(EXERCISE BRIEF): Leave out the pictures, and reproduce exactly the lines from the line containing "Nothing here was" through the final line of the entries.

***** DATASET CONTENT

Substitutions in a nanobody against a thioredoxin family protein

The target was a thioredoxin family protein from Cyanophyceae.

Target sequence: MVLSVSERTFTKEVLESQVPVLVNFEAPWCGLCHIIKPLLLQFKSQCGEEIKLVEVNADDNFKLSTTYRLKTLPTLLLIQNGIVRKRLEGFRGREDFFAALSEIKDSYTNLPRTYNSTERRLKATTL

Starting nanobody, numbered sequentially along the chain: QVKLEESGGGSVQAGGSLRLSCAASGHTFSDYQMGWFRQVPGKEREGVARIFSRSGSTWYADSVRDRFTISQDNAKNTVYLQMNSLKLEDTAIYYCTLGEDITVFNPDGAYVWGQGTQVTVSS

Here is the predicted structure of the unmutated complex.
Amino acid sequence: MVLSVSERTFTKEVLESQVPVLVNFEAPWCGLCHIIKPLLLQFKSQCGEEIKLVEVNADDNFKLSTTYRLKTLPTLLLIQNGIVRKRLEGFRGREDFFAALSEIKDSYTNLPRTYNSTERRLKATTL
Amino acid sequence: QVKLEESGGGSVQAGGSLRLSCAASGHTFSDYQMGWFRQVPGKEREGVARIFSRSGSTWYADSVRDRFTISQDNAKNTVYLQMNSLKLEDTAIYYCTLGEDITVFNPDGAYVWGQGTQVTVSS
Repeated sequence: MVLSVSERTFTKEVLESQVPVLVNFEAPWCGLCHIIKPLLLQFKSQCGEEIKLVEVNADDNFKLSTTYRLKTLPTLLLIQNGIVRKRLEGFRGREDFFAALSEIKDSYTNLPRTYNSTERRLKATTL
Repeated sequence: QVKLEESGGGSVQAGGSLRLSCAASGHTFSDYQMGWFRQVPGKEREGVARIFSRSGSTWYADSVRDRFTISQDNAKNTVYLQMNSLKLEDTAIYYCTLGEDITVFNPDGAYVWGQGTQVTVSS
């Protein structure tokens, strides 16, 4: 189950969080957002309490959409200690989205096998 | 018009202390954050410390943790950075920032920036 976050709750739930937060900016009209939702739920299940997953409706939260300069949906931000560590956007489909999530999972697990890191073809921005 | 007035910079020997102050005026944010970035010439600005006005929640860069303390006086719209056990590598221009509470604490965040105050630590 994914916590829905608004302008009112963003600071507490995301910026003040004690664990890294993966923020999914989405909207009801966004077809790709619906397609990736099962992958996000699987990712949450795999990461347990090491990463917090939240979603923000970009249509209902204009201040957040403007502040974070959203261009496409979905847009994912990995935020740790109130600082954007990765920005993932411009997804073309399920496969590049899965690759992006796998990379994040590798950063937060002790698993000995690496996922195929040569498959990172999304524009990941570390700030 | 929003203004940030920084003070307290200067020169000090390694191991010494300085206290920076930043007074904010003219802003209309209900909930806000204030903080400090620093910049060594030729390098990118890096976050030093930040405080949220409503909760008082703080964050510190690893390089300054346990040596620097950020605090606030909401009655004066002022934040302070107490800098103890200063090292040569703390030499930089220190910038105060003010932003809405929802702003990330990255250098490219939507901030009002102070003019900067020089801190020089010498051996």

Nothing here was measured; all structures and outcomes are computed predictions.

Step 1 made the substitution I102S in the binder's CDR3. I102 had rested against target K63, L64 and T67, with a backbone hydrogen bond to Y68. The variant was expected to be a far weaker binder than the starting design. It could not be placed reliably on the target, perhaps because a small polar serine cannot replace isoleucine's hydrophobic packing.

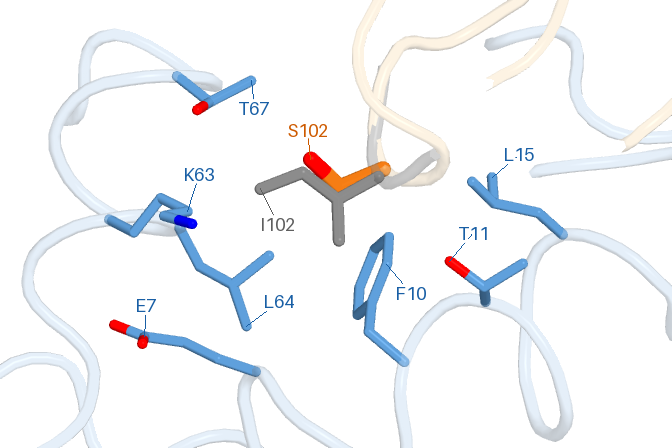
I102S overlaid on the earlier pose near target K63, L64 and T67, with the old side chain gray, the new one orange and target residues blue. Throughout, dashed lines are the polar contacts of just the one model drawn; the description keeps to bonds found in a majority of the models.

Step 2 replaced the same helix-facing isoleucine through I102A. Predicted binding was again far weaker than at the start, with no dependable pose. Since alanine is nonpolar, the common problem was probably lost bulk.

**********

(ANSWER BOX):
Nothing here was measured; all structures and outcomes are computed predictions.

Step 1 made the substitution I102S in the binder's CDR3. I102 had rested against target K63, L64 and T67, with a backbone hydrogen bond to Y68. The variant was expected to be a far weaker binder than the starting design. It could not be placed reliably on the target, perhaps because a small polar serine cannot replace isoleucine's hydrophobic packing.

I102S overlaid on the earlier pose near target K63, L64 and T67, with the old side chain gray, the new one orange and target residues blue. Throughout, dashed lines are the polar contacts of just the one model drawn; the description keeps to bonds found in a majority of the models.

Step 2 replaced the same helix-facing isoleucine through I102A. Predicted binding was again far weaker than at the start, with no dependable pose. Since alanine is nonpolar, the common problem was probably lost bulk.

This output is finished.